Since its discovery in 1977, the Nobel Prize-winningNegishi cross-coupling reaction has been widely used for stitching together two organic groups to make complex molecules, ranging from antibiotics to electroactive compounds in light-emitting diodes. After nearly 40 years of using this popular reaction, chemists have found new insight into how salt additives can drive specific types of Negishi couplings.
This fundamental observation means that chemists no longer need to rely on one set of standard conditions that always seems to work for Negishi couplings. Instead, they can pick and choose reaction conditions to optimize couplings, in some cases eliminating salt additives to create greener reaction conditions.

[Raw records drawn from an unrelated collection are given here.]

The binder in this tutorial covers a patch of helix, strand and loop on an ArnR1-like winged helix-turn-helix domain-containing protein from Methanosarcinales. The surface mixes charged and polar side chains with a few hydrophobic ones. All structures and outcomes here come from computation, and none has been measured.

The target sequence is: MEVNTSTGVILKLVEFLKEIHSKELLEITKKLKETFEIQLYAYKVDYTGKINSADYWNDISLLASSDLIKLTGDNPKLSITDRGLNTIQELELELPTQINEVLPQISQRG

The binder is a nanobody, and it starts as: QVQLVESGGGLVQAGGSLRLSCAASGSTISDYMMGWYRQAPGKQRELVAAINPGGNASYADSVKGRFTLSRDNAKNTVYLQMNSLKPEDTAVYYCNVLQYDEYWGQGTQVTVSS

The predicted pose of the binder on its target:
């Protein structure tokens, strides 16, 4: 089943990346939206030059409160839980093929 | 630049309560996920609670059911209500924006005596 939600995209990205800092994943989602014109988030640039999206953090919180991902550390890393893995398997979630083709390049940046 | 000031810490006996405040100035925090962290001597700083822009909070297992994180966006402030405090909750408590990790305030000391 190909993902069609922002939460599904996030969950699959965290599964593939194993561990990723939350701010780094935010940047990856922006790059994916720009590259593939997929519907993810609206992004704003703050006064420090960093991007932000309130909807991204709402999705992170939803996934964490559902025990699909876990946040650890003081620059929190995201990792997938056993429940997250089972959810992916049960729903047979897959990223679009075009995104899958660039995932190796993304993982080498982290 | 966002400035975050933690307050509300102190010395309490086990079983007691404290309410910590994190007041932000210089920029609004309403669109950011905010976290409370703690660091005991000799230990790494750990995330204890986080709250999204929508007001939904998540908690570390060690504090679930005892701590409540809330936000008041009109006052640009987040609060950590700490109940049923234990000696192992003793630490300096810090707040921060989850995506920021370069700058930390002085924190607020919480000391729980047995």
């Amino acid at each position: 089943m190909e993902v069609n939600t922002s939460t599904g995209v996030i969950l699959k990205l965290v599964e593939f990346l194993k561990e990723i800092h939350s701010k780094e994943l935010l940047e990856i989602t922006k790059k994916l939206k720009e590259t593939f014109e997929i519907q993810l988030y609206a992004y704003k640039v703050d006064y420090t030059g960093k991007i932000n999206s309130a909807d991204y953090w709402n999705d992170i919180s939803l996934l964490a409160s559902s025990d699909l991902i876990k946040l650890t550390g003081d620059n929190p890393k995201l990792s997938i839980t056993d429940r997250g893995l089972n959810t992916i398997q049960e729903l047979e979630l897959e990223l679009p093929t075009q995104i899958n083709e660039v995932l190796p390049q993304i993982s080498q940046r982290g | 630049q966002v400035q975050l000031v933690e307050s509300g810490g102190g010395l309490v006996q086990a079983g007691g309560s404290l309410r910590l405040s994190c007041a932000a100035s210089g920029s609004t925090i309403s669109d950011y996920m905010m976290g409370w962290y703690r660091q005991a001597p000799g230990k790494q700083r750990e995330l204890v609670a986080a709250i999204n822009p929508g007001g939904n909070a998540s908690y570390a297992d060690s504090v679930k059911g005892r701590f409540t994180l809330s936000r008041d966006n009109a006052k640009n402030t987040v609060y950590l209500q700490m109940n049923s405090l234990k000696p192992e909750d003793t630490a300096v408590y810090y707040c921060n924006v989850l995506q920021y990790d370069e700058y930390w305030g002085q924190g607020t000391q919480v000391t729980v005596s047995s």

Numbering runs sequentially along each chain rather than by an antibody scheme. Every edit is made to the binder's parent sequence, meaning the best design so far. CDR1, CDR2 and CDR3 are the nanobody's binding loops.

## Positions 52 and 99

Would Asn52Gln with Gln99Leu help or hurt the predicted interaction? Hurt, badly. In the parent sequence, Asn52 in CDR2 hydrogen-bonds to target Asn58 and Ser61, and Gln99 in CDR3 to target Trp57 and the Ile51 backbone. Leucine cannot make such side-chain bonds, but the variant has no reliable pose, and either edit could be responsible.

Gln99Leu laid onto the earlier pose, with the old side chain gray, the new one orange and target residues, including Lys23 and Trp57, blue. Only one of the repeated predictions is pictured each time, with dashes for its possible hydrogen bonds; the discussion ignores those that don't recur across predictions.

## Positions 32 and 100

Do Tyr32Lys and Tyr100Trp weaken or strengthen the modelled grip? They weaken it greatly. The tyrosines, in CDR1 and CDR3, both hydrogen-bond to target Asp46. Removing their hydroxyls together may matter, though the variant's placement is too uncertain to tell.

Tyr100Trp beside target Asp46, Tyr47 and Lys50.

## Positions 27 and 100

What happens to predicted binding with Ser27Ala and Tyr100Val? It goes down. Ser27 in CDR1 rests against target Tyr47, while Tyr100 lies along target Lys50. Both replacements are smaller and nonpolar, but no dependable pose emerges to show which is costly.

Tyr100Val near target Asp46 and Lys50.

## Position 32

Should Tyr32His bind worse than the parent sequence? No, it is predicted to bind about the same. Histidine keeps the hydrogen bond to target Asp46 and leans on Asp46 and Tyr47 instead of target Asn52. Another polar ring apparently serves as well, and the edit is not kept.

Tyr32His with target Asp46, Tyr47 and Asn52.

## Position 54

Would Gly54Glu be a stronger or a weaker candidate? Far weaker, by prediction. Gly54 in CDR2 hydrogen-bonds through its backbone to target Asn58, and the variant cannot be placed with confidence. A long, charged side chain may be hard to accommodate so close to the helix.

In Negishi cross-couplings, a zinc reagent is typically prepared from an organometallic precursor and a zinc halide. The zinc reagent then transfers its organic group to a palladium catalyst, a process known as transmetalation. The palladium complex then mediates C–C coupling of the organic group with a second organic group contributed by an organohalide.
Lucas C. McCann and Michael G. Organ of York University, in Toronto, find that aryl- and alkylzinc reagents used to supply one of the coupling partners require different amounts of a metal halide salt additive such as LiCl for cross-coupling to occur (Angew. Chem. Int. Ed. 2014, DOI: 10.1002/anie.201400459).
The new salt discovery is the culmination of a 10-year-long research odyssey for Organ’s group to understand unusual effects involving organozinc reagents in Negishi cross-couplings. In 2012, Organ’s team reported that an alkylzinc dianion, RZnX32– (where R is an alkyl group and X is a halide), not a monoanion RZnX2– as previously thought, is the active transmetalating reagent in Negishi alkyl cross-coupling reactions.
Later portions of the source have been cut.